[Excerpts from a dataset]
»»

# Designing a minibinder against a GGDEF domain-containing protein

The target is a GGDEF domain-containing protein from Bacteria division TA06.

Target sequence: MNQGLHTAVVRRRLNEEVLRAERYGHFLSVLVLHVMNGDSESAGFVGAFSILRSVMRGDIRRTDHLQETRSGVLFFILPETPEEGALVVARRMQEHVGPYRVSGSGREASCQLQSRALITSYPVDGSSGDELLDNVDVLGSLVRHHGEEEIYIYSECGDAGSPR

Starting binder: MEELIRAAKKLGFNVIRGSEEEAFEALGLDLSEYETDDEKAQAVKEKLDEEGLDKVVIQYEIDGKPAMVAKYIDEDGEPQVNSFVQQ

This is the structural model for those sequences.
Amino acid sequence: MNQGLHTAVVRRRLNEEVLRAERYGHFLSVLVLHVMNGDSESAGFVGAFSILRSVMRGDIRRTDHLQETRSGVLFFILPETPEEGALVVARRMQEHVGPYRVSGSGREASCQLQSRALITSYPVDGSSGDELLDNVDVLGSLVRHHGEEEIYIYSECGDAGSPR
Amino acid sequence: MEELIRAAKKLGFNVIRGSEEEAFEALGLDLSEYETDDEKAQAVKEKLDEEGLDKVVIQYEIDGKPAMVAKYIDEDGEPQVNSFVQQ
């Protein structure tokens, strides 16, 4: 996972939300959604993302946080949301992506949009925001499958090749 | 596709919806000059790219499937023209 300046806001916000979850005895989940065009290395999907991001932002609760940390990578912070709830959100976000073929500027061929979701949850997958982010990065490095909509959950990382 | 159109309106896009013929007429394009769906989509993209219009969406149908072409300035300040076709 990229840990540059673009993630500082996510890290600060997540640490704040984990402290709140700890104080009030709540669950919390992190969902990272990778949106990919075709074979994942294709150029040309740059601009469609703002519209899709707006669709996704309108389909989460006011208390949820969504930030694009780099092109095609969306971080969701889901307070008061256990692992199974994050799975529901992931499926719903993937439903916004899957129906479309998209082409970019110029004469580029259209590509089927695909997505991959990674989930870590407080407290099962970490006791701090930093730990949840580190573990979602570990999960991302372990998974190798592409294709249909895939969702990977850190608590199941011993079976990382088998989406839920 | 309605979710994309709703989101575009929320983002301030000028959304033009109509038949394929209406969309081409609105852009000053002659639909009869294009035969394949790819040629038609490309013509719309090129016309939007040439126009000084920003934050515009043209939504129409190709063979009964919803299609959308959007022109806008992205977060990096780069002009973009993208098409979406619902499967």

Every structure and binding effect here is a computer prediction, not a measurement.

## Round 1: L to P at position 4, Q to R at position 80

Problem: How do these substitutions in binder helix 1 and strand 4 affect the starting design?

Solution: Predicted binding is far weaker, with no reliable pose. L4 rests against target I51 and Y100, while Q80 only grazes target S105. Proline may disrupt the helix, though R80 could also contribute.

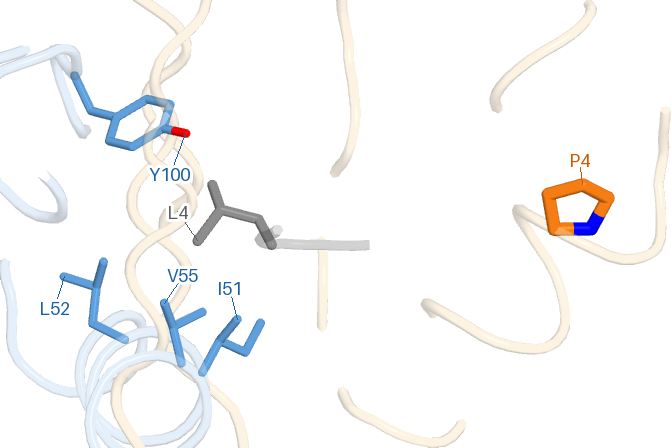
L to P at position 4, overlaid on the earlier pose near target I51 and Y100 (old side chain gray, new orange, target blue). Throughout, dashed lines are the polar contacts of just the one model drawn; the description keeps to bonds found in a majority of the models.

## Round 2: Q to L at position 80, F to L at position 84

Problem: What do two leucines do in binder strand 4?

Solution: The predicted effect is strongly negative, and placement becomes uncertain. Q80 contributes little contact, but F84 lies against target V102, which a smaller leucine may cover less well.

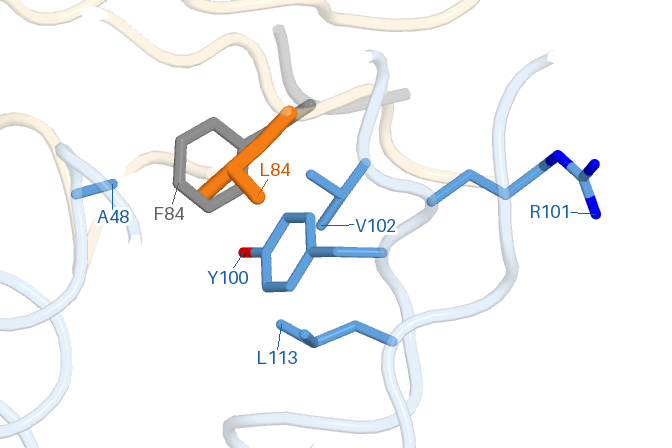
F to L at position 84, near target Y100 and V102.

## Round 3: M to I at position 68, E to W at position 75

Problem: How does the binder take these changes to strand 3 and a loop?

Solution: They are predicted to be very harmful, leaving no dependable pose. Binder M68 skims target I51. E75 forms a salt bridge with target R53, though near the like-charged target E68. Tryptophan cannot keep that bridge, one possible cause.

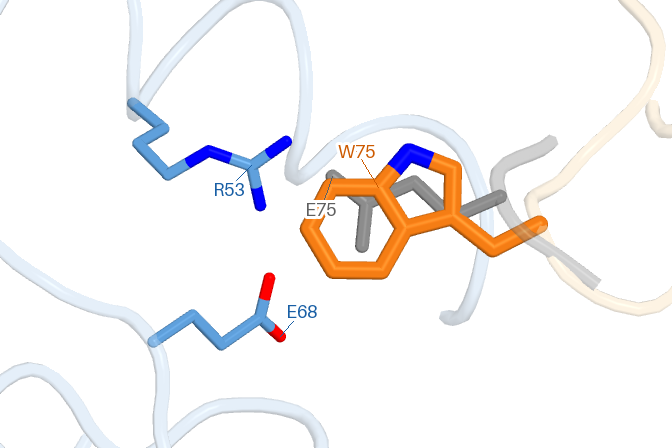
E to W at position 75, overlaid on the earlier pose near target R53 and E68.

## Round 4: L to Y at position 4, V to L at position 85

««

## Task prompt:
Nothing from before the line containing "E to W at position 75, overlaid" should appear; copy that line and each one after it through the last line of the entries, exactly.

## Response below:
E to W at position 75, overlaid on the earlier pose near target R53 and E68.

## Round 4: L to Y at position 4, V to L at position 85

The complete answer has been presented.